> **Aim of the task**: Output each entry verbatim. Leave the images out.

[Data extracted from a collection]
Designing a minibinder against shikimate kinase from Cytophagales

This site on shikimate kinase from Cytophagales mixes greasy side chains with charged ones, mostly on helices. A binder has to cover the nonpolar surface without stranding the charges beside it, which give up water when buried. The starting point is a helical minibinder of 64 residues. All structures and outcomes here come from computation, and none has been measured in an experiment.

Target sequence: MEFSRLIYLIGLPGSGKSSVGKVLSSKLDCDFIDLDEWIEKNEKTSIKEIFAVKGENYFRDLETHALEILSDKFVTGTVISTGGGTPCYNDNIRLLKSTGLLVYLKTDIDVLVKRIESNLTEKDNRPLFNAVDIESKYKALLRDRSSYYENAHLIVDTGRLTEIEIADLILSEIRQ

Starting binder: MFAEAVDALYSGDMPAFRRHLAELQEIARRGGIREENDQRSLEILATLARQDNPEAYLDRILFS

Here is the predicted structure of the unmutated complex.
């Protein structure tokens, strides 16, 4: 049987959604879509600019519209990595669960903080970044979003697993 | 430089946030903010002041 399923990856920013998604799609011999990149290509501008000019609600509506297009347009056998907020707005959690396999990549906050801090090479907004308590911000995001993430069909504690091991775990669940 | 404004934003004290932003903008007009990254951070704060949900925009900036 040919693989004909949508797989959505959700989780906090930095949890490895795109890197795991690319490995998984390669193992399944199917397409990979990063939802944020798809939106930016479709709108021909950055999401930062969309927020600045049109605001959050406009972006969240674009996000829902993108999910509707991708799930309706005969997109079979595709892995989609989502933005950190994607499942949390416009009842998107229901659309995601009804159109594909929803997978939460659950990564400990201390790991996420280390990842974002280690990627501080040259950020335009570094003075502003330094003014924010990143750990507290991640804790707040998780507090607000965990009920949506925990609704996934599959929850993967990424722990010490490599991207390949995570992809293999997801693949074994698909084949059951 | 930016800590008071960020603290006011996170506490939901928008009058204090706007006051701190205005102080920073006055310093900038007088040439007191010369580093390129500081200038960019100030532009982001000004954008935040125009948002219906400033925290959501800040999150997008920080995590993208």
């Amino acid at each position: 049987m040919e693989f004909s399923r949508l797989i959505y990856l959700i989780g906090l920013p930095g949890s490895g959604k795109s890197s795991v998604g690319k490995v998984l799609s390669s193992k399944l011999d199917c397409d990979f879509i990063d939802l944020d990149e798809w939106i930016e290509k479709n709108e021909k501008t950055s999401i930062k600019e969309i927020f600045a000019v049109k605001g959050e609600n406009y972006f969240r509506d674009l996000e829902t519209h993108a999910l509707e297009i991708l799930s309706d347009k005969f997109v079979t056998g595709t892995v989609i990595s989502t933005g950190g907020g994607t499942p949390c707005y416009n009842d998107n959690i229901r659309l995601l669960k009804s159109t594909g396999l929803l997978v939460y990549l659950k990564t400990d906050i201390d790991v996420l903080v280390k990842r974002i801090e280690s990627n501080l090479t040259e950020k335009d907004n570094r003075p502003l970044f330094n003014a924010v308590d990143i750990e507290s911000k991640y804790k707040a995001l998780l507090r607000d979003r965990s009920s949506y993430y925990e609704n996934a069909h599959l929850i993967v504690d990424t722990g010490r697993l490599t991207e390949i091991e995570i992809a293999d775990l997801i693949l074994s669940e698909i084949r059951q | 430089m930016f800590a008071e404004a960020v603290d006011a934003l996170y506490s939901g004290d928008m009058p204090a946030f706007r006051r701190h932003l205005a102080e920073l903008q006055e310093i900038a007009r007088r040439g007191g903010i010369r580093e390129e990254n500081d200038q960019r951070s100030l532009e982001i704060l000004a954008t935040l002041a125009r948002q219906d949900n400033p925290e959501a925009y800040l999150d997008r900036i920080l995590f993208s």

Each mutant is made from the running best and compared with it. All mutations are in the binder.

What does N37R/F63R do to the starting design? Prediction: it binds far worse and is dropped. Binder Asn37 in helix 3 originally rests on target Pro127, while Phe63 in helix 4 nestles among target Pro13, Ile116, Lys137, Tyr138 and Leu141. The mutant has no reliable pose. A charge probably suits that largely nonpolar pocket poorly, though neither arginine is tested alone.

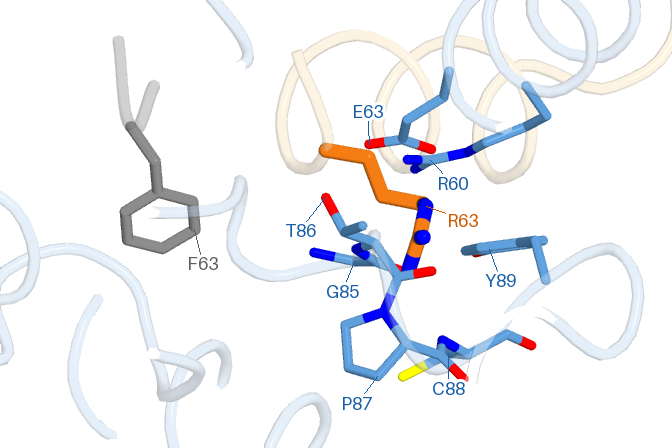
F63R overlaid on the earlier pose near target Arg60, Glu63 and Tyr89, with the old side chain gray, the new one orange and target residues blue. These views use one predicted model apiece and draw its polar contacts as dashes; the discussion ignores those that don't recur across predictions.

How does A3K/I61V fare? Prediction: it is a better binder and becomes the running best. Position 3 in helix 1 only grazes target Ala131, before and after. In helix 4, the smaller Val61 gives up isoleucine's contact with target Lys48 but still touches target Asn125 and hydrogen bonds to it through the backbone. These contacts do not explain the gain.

> **Your response**:
Designing a minibinder against shikimate kinase from Cytophagales

This site on shikimate kinase from Cytophagales mixes greasy side chains with charged ones, mostly on helices. A binder has to cover the nonpolar surface without stranding the charges beside it, which give up water when buried. The starting point is a helical minibinder of 64 residues. All structures and outcomes here come from computation, and none has been measured in an experiment.

Target sequence: MEFSRLIYLIGLPGSGKSSVGKVLSSKLDCDFIDLDEWIEKNEKTSIKEIFAVKGENYFRDLETHALEILSDKFVTGTVISTGGGTPCYNDNIRLLKSTGLLVYLKTDIDVLVKRIESNLTEKDNRPLFNAVDIESKYKALLRDRSSYYENAHLIVDTGRLTEIEIADLILSEIRQ

Starting binder: MFAEAVDALYSGDMPAFRRHLAELQEIARRGGIREENDQRSLEILATLARQDNPEAYLDRILFS

Here is the predicted structure of the unmutated complex.
């Protein structure tokens, strides 16, 4: 049987959604879509600019519209990595669960903080970044979003697993 | 430089946030903010002041 399923990856920013998604799609011999990149290509501008000019609600509506297009347009056998907020707005959690396999990549906050801090090479907004308590911000995001993430069909504690091991775990669940 | 404004934003004290932003903008007009990254951070704060949900925009900036 040919693989004909949508797989959505959700989780906090930095949890490895795109890197795991690319490995998984390669193992399944199917397409990979990063939802944020798809939106930016479709709108021909950055999401930062969309927020600045049109605001959050406009972006969240674009996000829902993108999910509707991708799930309706005969997109079979595709892995989609989502933005950190994607499942949390416009009842998107229901659309995601009804159109594909929803997978939460659950990564400990201390790991996420280390990842974002280690990627501080040259950020335009570094003075502003330094003014924010990143750990507290991640804790707040998780507090607000965990009920949506925990609704996934599959929850993967990424722990010490490599991207390949995570992809293999997801693949074994698909084949059951 | 930016800590008071960020603290006011996170506490939901928008009058204090706007006051701190205005102080920073006055310093900038007088040439007191010369580093390129500081200038960019100030532009982001000004954008935040125009948002219906400033925290959501800040999150997008920080995590993208």
């Amino acid at each position: 049987m040919e693989f004909s399923r949508l797989i959505y990856l959700i989780g906090l920013p930095g949890s490895g959604k795109s890197s795991v998604g690319k490995v998984l799609s390669s193992k399944l011999d199917c397409d990979f879509i990063d939802l944020d990149e798809w939106i930016e290509k479709n709108e021909k501008t950055s999401i930062k600019e969309i927020f600045a000019v049109k605001g959050e609600n406009y972006f969240r509506d674009l996000e829902t519209h993108a999910l509707e297009i991708l799930s309706d347009k005969f997109v079979t056998g595709t892995v989609i990595s989502t933005g950190g907020g994607t499942p949390c707005y416009n009842d998107n959690i229901r659309l995601l669960k009804s159109t594909g396999l929803l997978v939460y990549l659950k990564t400990d906050i201390d790991v996420l903080v280390k990842r974002i801090e280690s990627n501080l090479t040259e950020k335009d907004n570094r003075p502003l970044f330094n003014a924010v308590d990143i750990e507290s911000k991640y804790k707040a995001l998780l507090r607000d979003r965990s009920s949506y993430y925990e609704n996934a069909h599959l929850i993967v504690d990424t722990g010490r697993l490599t991207e390949i091991e995570i992809a293999d775990l997801i693949l074994s669940e698909i084949r059951q | 430089m930016f800590a008071e404004a960020v603290d006011a934003l996170y506490s939901g004290d928008m009058p204090a946030f706007r006051r701190h932003l205005a102080e920073l903008q006055e310093i900038a007009r007088r040439g007191g903010i010369r580093e390129e990254n500081d200038q960019r951070s100030l532009e982001i704060l000004a954008t935040l002041a125009r948002q219906d949900n400033p925290e959501a925009y800040l999150d997008r900036i920080l995590f993208s």

Each mutant is made from the running best and compared with it. All mutations are in the binder.

What does N37R/F63R do to the starting design? Prediction: it binds far worse and is dropped. Binder Asn37 in helix 3 originally rests on target Pro127, while Phe63 in helix 4 nestles among target Pro13, Ile116, Lys137, Tyr138 and Leu141. The mutant has no reliable pose. A charge probably suits that largely nonpolar pocket poorly, though neither arginine is tested alone.

F63R overlaid on the earlier pose near target Arg60, Glu63 and Tyr89, with the old side chain gray, the new one orange and target residues blue. These views use one predicted model apiece and draw its polar contacts as dashes; the discussion ignores those that don't recur across predictions.

How does A3K/I61V fare? Prediction: it is a better binder and becomes the running best. Position 3 in helix 1 only grazes target Ala131, before and after. In helix 4, the smaller Val61 gives up isoleucine's contact with target Lys48 but still touches target Asn125 and hydrogen bonds to it through the backbone. These contacts do not explain the gain.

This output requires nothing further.